ASSIGNED TASK: Can you find the lines of the listing that include "MKAQYEERMQADLNEVRRKFQKVAVLVEDQVRDTVQALIGWDKDLANKVILGDRQVNRRIKQIDYLCHAFIIRHAPSAGHLRFASAVLRLNVALERIGDYAGTIGREVLQLTVPPRKVSLVISK" and copy every one?
»»
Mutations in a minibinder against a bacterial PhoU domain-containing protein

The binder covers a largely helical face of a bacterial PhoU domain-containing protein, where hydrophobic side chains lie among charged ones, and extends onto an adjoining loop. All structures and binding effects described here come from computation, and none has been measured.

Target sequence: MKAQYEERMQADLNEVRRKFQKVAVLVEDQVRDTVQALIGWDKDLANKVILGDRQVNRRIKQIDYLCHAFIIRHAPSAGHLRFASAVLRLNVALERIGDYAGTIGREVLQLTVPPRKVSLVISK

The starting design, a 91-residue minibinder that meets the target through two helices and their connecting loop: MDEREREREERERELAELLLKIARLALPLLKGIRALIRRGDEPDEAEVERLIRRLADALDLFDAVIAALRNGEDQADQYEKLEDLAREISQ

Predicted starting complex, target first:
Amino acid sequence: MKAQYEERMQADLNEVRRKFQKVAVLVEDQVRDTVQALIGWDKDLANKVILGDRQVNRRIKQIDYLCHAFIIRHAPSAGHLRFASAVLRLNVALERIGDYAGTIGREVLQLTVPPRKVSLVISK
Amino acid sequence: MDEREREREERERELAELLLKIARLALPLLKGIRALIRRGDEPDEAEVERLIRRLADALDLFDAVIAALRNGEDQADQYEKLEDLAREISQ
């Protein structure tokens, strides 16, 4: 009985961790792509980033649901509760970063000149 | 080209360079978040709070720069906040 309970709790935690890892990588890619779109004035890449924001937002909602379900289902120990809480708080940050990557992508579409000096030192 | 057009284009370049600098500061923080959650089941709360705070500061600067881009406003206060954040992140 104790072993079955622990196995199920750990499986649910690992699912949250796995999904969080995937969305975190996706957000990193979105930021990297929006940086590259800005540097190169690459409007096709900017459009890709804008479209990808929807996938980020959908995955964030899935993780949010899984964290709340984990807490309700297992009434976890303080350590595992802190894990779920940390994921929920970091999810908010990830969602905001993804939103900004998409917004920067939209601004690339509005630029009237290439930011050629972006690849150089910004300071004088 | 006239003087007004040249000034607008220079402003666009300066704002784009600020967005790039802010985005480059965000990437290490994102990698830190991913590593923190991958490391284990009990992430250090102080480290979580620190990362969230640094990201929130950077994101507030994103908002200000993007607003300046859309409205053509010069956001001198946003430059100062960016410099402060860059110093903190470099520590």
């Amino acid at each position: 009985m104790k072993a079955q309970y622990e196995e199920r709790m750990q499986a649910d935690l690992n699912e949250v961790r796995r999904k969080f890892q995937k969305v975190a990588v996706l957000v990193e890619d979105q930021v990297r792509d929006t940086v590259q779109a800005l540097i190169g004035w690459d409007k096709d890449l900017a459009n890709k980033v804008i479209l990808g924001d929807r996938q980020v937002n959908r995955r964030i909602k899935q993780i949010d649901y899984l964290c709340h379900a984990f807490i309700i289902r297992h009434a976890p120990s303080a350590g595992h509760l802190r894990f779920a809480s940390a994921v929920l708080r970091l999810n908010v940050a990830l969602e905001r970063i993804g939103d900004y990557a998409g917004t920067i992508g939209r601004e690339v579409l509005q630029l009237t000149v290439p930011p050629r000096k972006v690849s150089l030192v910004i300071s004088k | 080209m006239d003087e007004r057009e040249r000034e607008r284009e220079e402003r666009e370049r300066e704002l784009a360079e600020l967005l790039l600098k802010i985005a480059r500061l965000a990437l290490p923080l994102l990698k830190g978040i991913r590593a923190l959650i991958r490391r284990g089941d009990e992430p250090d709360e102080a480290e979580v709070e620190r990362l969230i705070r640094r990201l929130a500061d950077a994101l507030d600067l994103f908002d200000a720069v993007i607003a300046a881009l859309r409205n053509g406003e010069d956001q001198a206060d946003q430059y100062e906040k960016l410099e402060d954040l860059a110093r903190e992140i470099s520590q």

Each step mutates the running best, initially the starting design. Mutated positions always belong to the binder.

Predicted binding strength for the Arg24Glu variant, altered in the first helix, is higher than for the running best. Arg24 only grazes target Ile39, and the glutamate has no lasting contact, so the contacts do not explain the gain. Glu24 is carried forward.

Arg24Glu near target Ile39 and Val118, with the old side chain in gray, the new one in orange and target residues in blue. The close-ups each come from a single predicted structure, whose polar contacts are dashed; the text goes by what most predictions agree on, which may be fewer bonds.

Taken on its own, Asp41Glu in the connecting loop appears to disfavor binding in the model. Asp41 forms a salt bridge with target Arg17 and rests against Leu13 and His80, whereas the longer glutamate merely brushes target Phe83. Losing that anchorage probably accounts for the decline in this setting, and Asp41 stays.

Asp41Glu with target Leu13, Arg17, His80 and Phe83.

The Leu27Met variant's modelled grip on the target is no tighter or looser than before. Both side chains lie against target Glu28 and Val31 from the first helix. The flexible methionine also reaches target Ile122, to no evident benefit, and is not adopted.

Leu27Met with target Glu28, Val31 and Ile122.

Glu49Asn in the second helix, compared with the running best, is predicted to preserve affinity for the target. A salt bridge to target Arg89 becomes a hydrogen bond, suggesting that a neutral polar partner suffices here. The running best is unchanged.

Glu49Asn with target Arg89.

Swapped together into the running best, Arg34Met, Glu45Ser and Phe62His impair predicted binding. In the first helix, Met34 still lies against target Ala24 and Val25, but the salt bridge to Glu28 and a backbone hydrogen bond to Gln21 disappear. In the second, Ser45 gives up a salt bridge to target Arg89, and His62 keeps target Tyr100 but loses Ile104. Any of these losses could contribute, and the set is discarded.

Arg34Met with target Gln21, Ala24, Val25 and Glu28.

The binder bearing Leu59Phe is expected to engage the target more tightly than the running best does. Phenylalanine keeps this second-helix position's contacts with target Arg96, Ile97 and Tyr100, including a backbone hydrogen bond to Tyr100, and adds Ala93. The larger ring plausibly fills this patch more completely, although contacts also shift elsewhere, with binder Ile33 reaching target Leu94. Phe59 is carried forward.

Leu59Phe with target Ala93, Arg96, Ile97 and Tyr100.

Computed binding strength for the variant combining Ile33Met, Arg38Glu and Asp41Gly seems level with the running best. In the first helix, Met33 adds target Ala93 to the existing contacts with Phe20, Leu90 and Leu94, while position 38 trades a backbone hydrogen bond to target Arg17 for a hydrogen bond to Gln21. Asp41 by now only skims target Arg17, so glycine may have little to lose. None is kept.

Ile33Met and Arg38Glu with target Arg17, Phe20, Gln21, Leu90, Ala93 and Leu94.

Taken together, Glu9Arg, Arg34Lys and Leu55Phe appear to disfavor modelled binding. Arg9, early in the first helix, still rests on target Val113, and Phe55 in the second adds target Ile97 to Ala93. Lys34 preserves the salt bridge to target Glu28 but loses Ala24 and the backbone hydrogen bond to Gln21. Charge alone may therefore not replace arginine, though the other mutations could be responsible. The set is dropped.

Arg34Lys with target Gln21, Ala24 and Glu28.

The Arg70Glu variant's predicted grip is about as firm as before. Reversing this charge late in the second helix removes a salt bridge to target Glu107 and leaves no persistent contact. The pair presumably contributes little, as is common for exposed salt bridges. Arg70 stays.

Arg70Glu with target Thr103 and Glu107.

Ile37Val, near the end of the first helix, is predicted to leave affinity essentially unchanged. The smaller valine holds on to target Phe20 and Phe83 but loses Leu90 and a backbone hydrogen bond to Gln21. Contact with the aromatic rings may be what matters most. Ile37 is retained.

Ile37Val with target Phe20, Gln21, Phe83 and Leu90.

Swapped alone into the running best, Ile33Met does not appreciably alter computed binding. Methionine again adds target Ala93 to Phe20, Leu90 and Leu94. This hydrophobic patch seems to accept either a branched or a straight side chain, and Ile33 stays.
««
RESPONSE AREA:
Target sequence: MKAQYEERMQADLNEVRRKFQKVAVLVEDQVRDTVQALIGWDKDLANKVILGDRQVNRRIKQIDYLCHAFIIRHAPSAGHLRFASAVLRLNVALERIGDYAGTIGREVLQLTVPPRKVSLVISK
Amino acid sequence: MKAQYEERMQADLNEVRRKFQKVAVLVEDQVRDTVQALIGWDKDLANKVILGDRQVNRRIKQIDYLCHAFIIRHAPSAGHLRFASAVLRLNVALERIGDYAGTIGREVLQLTVPPRKVSLVISK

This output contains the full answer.